Hrvoje Ćustić

Personal information
- Date of birth: 21 October 1983
- Place of birth: Zadar, SR Croatia, SFR Yugoslavia
- Date of death: 3 April 2008 (aged 24)
- Place of death: Zadar, Croatia
- Height: 1.84 m (6 ft 1⁄2 in)
- Position(s): Midfielder; forward;

Senior career*
- Years: Team / Apps / (Gls)
- 2000–2005: Zadar / 84 / (7)
- 2005–2007: NK Zagreb / 22 / (1)
- 2007–2008: Zadar / 20 / (1)
- Total:  / 126 / (9)

International career^{‡}
- 2002–2003: Croatia U20 / 3 / (0)
- 2004–2005: Croatia U21 / 7 / (0)

= Hrvoje Ćustić =

Croatian footballer

Hrvoje Ćustić (21 October 1983 – 3 April 2008) was a Croatian footballer who played as a midfielder.

== Career ==
Ćustić started his professional career with his youth club NK Zadar in 2000 and also spent two seasons playing for NK Zagreb between 2005 and 2007, before returning to Zadar in the summer of 2007 on a four-year contract.

== International ==
Between 2004 and 2005, he also played for the Croatian national under-21 team, winning a total of 7 international caps for the team.

==Death==

In the opening minutes of his club's home match against HNK Cibalia in the Croatian first division on 29 March 2008, Ćustić suffered severe head injuries after colliding with a concrete wall positioned about three metres from the sideline, supporting the fence which separates the pitch from the stands. Seconds before, Ćustić tried to win a loose ball in a duel with an opposing player, but then both players collided and Ćustić was carried into the wall, hitting it with his head.

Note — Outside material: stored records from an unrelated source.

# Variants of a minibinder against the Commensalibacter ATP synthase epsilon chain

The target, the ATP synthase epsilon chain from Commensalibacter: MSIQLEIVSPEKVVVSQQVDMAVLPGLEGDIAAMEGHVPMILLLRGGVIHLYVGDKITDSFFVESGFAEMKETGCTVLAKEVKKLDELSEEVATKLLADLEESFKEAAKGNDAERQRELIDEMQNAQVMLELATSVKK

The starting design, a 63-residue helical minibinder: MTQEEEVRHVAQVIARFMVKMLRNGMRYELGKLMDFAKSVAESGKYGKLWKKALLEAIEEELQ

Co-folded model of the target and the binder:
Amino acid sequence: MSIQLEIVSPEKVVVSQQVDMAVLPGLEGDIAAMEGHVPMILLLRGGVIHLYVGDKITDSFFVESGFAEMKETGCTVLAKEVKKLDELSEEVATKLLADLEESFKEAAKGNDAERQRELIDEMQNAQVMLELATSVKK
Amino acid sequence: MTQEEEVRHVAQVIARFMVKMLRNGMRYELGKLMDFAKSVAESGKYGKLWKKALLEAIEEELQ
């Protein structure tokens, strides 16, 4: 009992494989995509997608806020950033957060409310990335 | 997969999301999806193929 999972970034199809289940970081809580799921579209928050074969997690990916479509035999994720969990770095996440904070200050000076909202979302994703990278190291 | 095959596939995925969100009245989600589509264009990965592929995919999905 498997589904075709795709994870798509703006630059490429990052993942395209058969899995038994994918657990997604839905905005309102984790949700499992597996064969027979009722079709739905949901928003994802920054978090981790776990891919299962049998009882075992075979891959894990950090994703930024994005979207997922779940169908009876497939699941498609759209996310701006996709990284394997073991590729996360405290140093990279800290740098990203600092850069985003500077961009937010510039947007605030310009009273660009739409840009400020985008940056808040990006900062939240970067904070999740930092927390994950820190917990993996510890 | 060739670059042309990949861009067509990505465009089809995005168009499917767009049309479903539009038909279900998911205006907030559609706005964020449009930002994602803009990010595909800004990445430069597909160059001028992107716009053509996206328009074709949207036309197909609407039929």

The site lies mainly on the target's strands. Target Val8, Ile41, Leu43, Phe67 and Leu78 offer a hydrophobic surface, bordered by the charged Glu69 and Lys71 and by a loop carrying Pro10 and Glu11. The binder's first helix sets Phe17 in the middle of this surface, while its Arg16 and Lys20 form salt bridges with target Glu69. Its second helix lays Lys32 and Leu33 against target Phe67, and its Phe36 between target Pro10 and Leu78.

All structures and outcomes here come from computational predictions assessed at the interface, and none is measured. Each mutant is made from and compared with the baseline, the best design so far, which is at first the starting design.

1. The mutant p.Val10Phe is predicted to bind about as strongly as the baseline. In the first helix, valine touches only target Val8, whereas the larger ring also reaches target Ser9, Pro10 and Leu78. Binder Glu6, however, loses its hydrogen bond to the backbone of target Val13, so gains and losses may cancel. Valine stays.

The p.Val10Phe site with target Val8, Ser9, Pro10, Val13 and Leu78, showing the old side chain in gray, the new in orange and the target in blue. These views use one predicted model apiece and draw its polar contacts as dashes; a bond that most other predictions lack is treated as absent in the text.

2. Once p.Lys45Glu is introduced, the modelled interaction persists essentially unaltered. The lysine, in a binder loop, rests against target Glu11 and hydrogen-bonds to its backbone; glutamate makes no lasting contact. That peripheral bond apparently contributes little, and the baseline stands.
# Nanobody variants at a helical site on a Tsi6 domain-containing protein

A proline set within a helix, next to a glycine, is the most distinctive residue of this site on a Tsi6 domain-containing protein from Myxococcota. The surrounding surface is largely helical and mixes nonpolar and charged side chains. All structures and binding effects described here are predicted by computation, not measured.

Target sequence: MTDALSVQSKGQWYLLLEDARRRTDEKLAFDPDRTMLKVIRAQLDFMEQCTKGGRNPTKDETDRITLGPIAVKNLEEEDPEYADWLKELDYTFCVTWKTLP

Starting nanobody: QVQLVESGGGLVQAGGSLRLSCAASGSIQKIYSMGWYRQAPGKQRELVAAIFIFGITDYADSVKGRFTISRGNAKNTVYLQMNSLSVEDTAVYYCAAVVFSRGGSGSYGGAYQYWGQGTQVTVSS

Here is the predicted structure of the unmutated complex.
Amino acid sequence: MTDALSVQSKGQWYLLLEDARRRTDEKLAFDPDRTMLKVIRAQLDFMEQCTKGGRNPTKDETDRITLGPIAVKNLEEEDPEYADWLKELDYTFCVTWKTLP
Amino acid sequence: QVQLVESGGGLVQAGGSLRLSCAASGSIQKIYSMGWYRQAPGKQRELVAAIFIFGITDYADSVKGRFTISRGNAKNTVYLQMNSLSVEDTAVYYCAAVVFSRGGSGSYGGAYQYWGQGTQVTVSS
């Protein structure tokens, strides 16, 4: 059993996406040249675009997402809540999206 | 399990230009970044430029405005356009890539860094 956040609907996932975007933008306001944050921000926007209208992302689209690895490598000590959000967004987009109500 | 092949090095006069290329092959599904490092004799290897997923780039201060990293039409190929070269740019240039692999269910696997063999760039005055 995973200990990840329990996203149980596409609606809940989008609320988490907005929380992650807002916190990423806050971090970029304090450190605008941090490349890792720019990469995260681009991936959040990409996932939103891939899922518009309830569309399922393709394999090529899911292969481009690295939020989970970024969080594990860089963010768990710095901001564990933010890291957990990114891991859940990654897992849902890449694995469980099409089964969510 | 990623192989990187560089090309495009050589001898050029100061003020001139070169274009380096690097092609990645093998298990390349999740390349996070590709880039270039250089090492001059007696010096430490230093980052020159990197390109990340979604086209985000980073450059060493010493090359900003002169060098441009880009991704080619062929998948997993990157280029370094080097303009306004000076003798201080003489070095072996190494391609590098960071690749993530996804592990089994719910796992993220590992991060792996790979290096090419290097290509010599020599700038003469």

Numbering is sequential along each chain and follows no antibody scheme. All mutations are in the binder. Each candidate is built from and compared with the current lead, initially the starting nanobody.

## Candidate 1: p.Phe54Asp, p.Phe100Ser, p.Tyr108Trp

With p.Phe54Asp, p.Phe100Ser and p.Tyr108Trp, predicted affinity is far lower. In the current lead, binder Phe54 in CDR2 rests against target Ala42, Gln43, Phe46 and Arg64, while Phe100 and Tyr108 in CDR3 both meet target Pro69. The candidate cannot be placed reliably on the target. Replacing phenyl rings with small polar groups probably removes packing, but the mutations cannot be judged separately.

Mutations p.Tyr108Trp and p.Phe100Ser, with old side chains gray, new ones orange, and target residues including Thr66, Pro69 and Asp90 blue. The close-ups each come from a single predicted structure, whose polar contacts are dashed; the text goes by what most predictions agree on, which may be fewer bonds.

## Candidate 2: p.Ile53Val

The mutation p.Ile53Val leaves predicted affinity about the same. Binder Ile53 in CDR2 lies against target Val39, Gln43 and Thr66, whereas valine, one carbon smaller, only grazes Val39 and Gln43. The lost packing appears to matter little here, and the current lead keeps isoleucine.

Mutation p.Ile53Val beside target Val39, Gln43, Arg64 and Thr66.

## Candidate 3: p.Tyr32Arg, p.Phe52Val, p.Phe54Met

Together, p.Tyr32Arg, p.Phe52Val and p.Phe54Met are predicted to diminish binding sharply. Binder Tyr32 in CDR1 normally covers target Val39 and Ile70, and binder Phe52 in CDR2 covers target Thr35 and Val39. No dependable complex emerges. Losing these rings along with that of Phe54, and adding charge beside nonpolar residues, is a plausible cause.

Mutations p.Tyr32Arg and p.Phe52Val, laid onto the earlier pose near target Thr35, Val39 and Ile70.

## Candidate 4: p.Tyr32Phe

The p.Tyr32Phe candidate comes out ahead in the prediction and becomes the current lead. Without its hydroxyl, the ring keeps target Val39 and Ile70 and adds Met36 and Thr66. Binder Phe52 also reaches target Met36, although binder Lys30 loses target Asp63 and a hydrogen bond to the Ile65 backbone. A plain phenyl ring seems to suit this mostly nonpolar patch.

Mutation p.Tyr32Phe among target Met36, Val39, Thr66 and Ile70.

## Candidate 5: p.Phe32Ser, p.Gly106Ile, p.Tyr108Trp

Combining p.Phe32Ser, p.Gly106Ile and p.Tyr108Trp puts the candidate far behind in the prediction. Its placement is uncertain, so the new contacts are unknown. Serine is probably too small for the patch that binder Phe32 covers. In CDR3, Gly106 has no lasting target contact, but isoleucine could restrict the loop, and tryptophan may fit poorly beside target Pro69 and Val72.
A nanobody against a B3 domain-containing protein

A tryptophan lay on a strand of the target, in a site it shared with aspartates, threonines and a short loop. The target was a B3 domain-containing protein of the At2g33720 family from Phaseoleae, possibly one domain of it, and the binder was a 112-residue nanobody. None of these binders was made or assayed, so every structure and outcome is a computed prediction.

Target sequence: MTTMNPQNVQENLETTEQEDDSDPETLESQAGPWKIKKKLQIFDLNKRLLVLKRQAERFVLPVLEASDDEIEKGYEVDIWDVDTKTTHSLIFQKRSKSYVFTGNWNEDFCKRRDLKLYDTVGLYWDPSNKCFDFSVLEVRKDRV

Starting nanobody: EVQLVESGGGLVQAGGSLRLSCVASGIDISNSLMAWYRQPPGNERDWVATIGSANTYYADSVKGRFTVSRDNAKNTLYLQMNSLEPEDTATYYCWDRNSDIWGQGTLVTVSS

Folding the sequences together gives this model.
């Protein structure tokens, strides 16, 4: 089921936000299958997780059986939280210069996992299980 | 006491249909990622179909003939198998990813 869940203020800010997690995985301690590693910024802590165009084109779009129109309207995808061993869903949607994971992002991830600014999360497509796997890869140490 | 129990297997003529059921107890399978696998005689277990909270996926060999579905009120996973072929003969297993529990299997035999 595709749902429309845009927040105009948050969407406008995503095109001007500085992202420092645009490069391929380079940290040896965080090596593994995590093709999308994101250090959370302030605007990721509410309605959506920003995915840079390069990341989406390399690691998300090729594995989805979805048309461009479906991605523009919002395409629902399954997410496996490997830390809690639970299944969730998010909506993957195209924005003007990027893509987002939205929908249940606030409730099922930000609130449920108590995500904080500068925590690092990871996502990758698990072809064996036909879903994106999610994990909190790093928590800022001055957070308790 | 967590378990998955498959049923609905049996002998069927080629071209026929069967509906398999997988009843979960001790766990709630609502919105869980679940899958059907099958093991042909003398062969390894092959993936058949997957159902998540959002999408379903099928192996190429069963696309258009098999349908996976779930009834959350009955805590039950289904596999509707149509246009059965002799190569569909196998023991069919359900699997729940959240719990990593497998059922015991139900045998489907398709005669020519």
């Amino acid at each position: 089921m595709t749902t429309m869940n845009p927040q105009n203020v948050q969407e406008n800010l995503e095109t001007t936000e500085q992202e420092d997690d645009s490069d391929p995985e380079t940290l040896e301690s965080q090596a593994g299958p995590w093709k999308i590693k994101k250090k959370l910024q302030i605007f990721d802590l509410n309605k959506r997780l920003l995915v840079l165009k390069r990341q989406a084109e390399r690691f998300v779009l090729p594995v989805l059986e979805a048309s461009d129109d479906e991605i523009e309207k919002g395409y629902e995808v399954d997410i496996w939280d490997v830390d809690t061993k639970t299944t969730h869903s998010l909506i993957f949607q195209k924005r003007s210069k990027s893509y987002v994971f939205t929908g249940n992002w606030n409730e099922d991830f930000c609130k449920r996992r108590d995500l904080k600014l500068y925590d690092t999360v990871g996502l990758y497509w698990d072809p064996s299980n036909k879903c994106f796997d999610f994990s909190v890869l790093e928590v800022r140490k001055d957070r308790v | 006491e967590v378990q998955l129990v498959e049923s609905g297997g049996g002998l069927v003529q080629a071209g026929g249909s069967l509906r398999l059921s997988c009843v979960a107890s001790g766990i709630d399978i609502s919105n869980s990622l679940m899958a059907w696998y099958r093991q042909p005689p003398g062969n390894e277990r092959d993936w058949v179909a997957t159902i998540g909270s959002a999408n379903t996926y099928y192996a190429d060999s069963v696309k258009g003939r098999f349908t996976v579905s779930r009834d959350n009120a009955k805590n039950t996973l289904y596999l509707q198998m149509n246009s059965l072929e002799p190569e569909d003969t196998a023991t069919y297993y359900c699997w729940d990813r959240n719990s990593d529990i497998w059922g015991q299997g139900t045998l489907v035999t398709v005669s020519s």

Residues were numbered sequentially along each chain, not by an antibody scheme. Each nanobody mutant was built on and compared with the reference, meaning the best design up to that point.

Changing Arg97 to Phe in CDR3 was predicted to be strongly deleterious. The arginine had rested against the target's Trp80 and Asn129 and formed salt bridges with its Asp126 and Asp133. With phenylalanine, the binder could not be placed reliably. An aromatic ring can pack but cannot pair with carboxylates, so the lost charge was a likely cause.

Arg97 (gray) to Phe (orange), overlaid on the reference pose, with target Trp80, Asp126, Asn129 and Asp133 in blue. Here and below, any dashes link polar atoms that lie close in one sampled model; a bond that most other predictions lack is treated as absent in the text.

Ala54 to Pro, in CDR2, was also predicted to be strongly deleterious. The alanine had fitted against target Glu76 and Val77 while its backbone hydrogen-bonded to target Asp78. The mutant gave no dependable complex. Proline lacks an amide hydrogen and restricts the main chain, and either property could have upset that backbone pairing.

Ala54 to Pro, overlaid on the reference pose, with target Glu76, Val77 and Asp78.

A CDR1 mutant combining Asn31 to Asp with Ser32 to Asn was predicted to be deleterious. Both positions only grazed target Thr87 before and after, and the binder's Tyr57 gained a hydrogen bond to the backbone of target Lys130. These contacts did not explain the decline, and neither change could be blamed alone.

He was immediately transported to the local hospital and underwent surgery the following evening. Following the surgery, he was in an induced coma and his condition remained stable until 2 April 2008, when a believed infection caused a rapid increase in his body temperature. His condition immediately worsened and in the early afternoon of 3 April 2008, the hospital confirmed that he was brain dead at 11:51 CET that day. Following his death, all of the Croatian league fixtures scheduled for the following weekend were postponed.

==Legacy==
Ćustić's NK Zadar teammate and former AS Monaco goalkeeper Danijel Subašić wears the image of Hrvoje under his jersey while playing.